START GIVEN DATA

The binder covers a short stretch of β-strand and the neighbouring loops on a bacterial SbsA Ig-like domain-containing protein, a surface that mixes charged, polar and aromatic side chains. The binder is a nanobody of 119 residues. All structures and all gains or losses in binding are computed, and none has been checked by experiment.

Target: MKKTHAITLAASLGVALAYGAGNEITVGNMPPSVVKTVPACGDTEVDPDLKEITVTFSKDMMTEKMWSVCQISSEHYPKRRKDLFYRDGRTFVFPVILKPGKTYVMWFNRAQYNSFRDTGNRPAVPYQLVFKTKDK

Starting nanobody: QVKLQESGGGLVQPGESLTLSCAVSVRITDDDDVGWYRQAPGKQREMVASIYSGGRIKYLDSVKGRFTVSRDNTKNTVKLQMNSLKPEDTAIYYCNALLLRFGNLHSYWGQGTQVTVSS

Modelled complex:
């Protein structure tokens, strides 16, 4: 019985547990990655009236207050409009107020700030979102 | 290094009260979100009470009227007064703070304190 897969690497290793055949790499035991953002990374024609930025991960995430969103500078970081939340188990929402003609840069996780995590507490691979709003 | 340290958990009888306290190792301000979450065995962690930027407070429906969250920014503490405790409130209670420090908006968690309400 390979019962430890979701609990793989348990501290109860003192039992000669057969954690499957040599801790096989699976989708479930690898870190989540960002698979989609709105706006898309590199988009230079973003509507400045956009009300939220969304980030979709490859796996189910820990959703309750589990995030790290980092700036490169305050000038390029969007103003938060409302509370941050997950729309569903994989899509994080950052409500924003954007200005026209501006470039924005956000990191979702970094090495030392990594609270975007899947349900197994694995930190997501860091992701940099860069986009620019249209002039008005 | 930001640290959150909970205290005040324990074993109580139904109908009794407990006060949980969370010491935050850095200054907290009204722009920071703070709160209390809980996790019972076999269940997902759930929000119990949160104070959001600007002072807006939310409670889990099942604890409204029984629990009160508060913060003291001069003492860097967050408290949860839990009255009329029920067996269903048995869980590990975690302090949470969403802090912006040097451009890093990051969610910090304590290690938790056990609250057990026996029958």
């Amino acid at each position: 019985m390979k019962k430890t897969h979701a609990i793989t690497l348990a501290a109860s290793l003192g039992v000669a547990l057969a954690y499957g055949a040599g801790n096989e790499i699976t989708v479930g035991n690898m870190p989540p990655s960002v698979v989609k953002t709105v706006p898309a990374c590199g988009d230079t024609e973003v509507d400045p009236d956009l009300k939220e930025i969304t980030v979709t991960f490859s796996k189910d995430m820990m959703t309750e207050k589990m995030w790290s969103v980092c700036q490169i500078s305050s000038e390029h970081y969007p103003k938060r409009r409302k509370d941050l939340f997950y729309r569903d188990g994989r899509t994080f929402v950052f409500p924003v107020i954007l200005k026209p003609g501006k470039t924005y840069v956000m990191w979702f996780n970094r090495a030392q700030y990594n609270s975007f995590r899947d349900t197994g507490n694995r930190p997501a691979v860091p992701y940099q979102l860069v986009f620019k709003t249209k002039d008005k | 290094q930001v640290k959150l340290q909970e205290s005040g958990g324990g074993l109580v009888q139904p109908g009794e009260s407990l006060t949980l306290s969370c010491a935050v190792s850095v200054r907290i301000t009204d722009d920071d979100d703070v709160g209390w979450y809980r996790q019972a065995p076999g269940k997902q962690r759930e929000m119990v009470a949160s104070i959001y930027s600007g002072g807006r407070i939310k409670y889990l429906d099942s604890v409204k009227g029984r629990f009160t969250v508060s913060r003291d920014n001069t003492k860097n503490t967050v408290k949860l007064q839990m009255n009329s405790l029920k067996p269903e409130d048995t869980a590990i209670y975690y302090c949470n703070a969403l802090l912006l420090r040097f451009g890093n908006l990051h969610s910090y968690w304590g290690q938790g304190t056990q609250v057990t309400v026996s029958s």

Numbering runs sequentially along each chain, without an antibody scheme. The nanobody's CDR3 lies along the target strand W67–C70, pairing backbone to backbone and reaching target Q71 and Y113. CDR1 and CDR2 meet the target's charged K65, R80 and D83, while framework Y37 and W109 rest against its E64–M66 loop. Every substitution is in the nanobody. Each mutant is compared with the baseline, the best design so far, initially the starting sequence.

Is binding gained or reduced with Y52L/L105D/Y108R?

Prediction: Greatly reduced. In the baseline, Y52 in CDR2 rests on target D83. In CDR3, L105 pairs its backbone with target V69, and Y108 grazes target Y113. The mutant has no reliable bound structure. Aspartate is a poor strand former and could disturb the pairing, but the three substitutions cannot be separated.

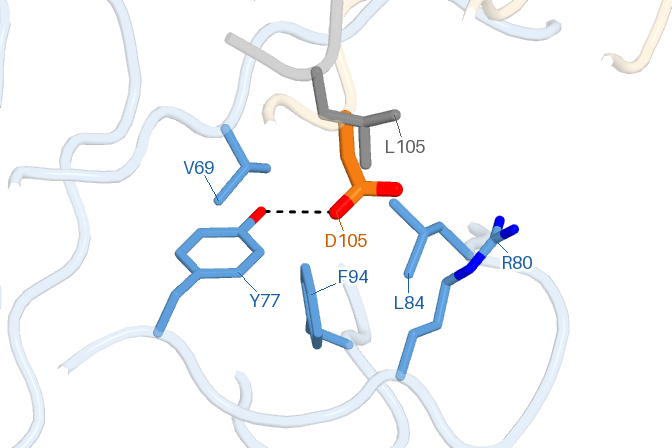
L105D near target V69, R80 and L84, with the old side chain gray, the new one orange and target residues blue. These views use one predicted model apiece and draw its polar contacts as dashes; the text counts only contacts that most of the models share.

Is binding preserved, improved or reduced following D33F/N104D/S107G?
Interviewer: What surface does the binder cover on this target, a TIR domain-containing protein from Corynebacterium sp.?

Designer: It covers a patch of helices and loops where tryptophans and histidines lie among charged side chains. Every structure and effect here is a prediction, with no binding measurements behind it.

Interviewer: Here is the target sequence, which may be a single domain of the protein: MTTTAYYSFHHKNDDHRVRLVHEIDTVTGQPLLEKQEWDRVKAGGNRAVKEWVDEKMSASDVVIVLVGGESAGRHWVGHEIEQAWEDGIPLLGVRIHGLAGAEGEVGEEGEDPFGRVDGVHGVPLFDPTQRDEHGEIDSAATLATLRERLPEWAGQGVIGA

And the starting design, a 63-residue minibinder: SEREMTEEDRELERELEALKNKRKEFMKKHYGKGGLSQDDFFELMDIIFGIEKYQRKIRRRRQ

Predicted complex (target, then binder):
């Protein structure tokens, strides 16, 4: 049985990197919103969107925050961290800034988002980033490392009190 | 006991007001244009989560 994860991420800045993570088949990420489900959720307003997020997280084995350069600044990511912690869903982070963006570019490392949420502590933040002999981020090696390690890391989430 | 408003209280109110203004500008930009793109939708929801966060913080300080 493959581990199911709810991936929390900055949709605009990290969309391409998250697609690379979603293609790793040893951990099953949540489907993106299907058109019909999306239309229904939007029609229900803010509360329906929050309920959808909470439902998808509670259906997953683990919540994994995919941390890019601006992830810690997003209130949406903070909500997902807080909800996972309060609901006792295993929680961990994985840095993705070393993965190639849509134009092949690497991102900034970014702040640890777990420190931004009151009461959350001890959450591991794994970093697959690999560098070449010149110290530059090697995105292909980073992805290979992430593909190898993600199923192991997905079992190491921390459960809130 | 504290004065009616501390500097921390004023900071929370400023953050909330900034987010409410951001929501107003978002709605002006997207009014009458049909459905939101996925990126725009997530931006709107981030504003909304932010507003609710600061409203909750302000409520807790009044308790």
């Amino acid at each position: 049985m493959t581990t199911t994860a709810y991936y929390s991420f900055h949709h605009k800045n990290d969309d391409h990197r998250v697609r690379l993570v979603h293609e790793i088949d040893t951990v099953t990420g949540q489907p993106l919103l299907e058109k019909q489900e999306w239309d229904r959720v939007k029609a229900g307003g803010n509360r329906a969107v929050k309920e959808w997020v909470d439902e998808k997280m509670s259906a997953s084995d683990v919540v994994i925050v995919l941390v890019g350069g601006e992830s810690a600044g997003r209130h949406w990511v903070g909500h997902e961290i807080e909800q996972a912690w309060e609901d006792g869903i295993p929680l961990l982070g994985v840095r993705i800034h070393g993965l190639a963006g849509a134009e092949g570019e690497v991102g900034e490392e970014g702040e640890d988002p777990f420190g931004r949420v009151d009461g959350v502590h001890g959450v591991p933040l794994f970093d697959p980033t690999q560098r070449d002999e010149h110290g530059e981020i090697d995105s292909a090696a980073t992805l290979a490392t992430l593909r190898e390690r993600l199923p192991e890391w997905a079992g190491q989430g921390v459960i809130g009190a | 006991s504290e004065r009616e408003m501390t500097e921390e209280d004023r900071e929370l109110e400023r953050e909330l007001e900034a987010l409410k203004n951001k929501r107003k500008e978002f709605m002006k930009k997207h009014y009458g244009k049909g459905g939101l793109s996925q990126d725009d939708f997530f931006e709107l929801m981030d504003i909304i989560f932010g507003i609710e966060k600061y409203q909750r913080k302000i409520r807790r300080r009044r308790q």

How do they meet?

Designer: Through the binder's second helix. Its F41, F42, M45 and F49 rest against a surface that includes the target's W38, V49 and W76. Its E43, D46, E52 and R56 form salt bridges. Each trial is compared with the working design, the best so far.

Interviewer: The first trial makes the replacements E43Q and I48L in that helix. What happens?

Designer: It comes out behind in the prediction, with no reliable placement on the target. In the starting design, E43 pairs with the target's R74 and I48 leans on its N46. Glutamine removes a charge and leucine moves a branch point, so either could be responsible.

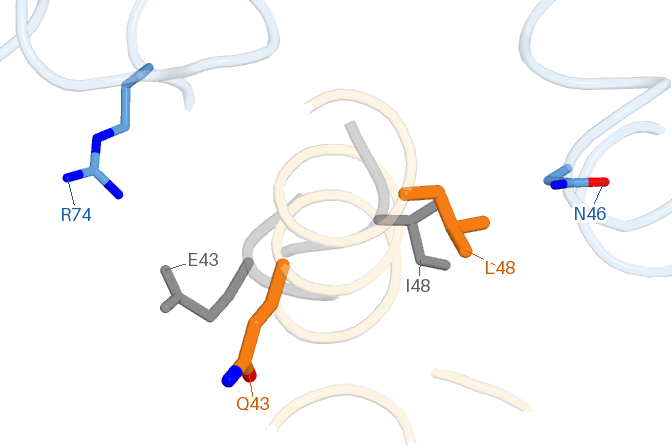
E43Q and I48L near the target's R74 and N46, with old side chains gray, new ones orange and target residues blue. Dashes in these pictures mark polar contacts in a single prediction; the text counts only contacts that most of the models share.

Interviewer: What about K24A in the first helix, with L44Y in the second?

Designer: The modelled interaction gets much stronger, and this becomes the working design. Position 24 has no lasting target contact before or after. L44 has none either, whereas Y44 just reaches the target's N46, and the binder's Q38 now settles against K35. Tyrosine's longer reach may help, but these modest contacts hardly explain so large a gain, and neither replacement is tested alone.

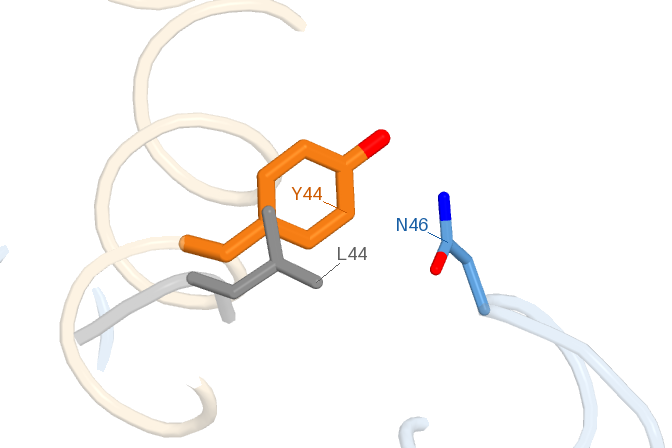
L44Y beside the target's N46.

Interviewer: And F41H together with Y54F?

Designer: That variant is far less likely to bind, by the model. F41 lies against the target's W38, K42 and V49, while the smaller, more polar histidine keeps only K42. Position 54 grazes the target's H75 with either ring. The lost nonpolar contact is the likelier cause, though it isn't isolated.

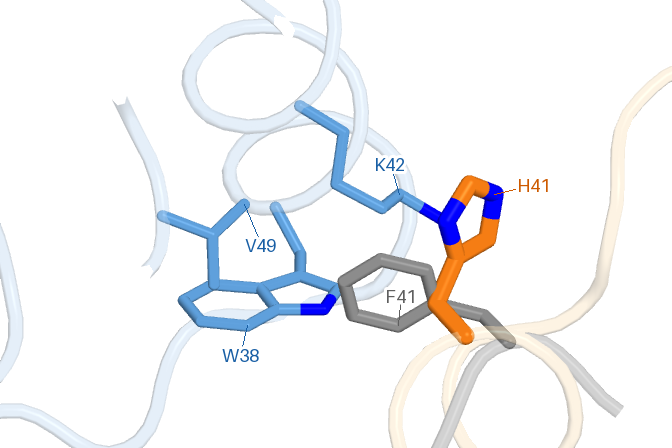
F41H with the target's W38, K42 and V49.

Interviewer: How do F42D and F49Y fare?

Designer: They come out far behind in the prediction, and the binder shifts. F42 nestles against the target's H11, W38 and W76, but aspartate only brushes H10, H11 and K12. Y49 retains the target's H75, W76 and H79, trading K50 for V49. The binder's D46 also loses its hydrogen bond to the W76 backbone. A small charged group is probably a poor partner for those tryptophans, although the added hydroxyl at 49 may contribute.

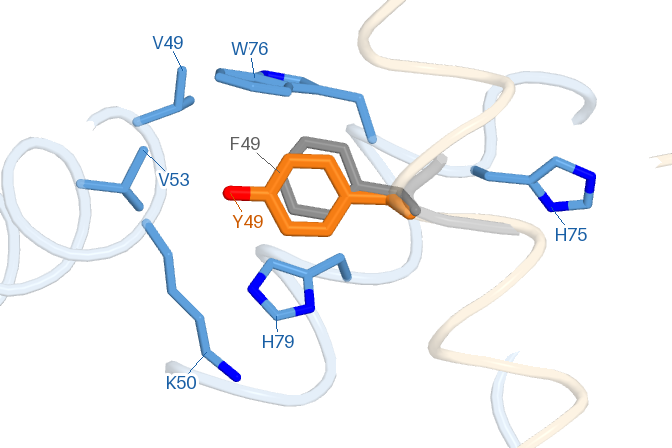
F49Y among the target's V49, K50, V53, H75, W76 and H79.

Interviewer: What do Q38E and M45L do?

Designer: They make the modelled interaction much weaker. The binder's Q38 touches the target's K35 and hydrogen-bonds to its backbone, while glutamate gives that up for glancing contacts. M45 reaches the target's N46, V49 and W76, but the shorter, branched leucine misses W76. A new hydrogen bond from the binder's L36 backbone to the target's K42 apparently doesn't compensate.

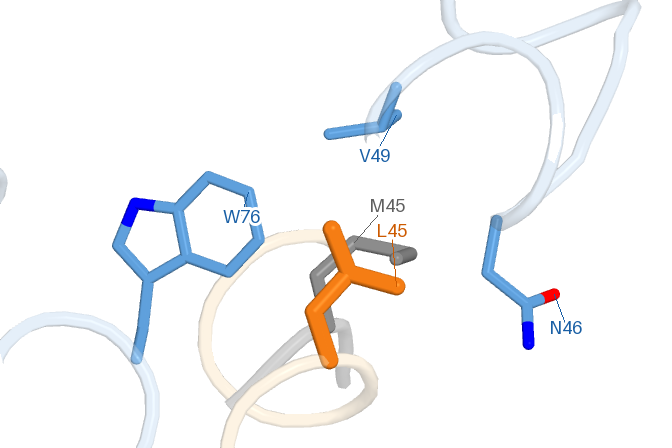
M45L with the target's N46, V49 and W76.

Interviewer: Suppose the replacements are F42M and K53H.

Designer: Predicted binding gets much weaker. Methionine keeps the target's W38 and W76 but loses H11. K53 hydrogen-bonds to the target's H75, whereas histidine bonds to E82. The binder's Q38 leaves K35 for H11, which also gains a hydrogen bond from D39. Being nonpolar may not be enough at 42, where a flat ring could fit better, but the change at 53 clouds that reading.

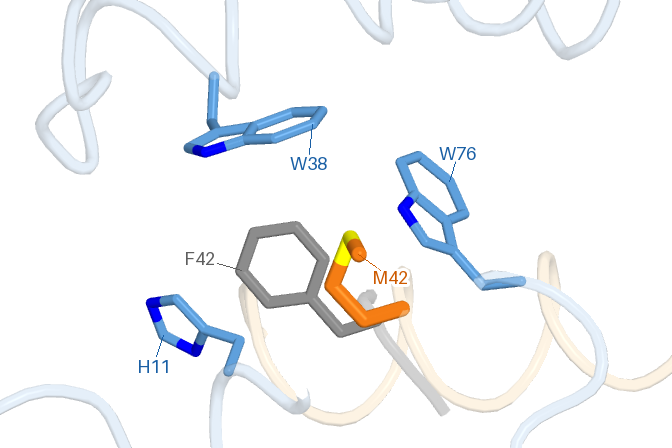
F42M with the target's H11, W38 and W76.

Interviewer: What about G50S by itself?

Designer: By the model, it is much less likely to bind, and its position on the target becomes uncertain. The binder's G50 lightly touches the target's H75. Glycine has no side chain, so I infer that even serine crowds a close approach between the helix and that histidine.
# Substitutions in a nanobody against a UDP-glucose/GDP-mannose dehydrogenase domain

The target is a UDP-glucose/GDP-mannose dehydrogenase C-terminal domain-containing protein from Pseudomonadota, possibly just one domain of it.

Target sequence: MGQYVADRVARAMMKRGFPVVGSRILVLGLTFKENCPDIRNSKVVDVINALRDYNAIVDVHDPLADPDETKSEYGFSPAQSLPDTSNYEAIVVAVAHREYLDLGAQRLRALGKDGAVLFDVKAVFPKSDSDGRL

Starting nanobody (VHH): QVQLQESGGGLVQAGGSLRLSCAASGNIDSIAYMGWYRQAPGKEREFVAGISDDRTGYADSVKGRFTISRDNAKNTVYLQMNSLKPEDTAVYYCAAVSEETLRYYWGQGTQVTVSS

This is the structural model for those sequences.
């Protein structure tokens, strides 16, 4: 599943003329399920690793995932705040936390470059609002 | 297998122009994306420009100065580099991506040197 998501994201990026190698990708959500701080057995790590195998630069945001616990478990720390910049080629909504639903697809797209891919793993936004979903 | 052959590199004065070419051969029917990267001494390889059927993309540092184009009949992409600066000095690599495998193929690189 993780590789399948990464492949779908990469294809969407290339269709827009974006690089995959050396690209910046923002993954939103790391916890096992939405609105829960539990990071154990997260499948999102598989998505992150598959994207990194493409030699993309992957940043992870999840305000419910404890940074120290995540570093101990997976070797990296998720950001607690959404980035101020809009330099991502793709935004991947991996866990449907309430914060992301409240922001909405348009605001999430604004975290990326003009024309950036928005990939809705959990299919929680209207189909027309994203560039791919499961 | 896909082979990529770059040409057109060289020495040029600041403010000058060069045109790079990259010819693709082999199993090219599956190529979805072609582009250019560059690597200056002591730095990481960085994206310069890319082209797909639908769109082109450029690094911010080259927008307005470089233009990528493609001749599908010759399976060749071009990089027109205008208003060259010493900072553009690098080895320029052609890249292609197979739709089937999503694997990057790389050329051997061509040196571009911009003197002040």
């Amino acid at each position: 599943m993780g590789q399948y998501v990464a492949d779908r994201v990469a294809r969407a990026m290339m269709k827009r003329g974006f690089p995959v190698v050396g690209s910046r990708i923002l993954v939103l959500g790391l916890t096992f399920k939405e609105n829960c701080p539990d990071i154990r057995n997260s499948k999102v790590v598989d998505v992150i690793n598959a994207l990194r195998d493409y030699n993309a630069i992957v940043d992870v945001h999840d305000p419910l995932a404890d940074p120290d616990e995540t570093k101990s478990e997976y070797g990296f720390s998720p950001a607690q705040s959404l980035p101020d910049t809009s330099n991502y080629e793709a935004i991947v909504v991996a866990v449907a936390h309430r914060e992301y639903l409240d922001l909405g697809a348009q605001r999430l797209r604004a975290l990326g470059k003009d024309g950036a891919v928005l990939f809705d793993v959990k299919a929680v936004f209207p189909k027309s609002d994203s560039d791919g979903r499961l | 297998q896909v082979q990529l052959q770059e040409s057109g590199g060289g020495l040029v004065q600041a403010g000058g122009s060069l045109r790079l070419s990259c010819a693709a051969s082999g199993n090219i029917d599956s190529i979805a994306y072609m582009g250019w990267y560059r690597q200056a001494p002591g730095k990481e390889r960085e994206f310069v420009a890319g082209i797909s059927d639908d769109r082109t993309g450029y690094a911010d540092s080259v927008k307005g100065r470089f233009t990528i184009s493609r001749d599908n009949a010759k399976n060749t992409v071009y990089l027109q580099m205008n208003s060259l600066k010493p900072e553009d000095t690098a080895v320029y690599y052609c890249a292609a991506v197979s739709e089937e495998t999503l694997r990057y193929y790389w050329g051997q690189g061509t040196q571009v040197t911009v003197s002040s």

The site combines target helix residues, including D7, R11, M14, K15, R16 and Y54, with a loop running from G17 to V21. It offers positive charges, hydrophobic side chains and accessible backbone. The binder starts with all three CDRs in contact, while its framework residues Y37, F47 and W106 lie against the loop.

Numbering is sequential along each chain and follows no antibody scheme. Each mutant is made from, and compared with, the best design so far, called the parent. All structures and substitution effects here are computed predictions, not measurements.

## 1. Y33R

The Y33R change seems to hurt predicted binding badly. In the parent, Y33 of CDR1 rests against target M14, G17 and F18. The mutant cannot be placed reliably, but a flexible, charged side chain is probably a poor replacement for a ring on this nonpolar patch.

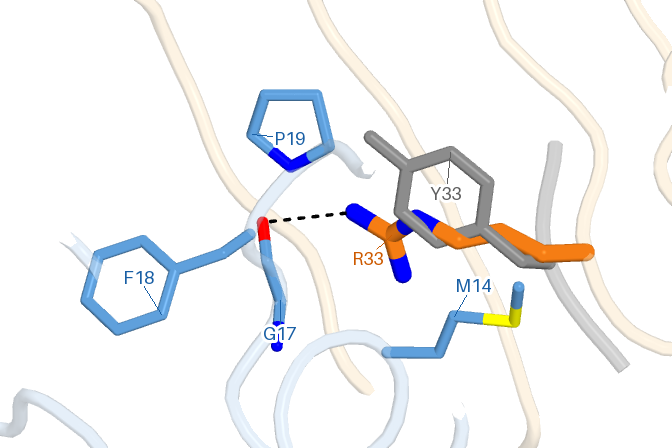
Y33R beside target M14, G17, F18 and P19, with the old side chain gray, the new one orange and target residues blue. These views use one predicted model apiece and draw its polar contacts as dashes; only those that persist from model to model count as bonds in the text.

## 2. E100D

END GIVEN DATA

YOUR OBJECTIVE — Start at the line containing "Designer: It comes" above and stop at the line containing "Interviewer: What about K24A". Output those lines exactly, both included, but none of the pictures.

TASK ANSWER —
Designer: It comes out behind in the prediction, with no reliable placement on the target. In the starting design, E43 pairs with the target's R74 and I48 leans on its N46. Glutamine removes a charge and leucine moves a branch point, so either could be responsible.

E43Q and I48L near the target's R74 and N46, with old side chains gray, new ones orange and target residues blue. Dashes in these pictures mark polar contacts in a single prediction; the text counts only contacts that most of the models share.

Interviewer: What about K24A in the first helix, with L44Y in the second?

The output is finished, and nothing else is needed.